Within the entries below, find every line that has the string "QVQLQESGGGLVQAGGSLRLSCAASGSILFINIMGWYRQAPGKQRELVAHSLSDGNTDYADSVKGRFTISRDNAKNTVYLQMNSLKPEDTAVYYCNAQAILYTYELKAYWGQGTQVTVSS", then copy it.

----

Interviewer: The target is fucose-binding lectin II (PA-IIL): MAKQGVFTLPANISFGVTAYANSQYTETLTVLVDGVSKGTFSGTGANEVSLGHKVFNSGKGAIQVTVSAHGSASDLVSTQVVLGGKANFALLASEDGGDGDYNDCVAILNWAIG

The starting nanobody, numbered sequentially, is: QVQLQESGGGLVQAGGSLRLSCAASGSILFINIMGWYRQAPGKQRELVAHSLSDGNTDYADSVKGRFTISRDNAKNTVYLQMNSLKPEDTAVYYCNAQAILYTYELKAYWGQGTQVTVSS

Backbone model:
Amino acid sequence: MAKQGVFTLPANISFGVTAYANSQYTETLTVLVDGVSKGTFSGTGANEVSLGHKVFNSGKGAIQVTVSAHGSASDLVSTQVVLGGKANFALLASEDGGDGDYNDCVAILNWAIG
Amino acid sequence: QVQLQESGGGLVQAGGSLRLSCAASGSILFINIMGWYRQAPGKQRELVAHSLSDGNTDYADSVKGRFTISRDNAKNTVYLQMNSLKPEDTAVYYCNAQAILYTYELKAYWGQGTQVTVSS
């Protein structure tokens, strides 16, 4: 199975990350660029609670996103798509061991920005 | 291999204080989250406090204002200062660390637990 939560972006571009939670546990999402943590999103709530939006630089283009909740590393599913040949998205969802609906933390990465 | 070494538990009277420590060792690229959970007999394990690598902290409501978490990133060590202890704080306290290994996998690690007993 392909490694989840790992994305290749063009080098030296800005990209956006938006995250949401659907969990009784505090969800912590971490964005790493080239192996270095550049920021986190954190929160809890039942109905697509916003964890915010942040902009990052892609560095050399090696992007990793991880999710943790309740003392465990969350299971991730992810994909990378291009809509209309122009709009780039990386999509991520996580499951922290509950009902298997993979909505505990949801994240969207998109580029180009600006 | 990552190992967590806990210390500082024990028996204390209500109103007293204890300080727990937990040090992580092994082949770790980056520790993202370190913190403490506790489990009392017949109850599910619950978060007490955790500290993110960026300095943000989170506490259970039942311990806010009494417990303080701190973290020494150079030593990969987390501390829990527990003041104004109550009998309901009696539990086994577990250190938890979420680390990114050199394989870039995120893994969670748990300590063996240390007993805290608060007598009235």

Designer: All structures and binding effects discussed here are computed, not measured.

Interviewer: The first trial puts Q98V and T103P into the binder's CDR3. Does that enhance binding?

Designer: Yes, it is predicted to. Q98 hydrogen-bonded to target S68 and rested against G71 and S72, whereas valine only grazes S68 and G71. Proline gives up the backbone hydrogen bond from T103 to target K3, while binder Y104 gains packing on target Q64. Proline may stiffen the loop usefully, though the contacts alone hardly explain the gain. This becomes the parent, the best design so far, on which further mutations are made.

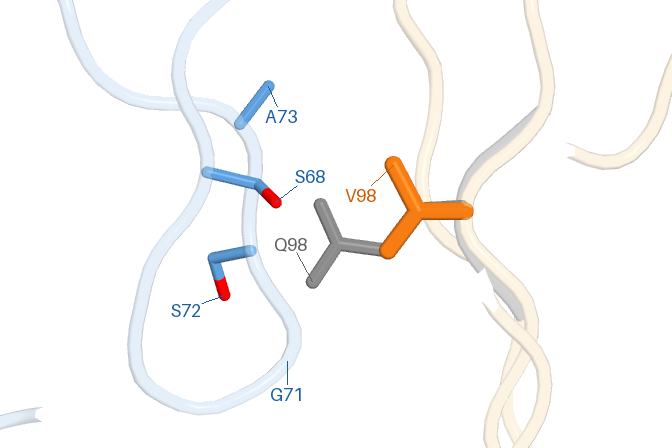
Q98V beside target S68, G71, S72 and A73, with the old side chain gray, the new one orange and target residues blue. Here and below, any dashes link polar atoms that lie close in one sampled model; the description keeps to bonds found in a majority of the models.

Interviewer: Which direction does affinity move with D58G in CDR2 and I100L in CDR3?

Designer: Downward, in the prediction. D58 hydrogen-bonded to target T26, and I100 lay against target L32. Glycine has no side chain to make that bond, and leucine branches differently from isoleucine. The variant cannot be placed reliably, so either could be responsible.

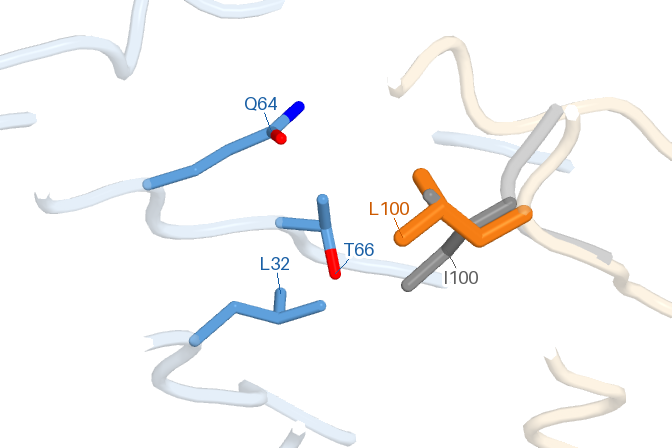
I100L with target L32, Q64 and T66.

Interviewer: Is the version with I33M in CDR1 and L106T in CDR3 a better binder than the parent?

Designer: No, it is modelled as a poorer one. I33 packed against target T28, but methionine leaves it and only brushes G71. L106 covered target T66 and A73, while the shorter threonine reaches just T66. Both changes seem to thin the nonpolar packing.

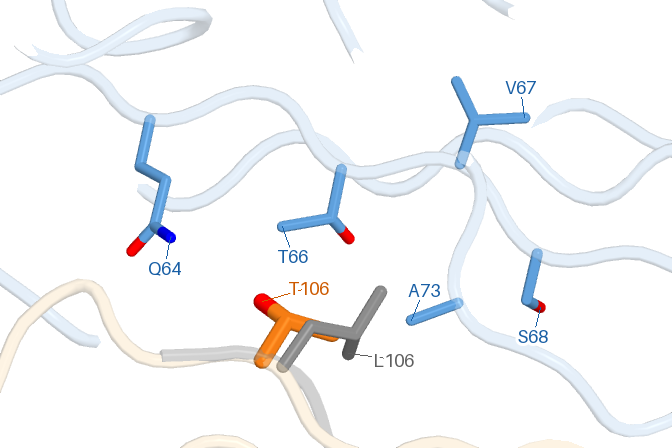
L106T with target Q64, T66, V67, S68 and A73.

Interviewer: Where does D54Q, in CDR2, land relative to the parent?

----

■ **Exercise answer**:
The starting nanobody, numbered sequentially, is: QVQLQESGGGLVQAGGSLRLSCAASGSILFINIMGWYRQAPGKQRELVAHSLSDGNTDYADSVKGRFTISRDNAKNTVYLQMNSLKPEDTAVYYCNAQAILYTYELKAYWGQGTQVTVSS
Amino acid sequence: QVQLQESGGGLVQAGGSLRLSCAASGSILFINIMGWYRQAPGKQRELVAHSLSDGNTDYADSVKGRFTISRDNAKNTVYLQMNSLKPEDTAVYYCNAQAILYTYELKAYWGQGTQVTVSS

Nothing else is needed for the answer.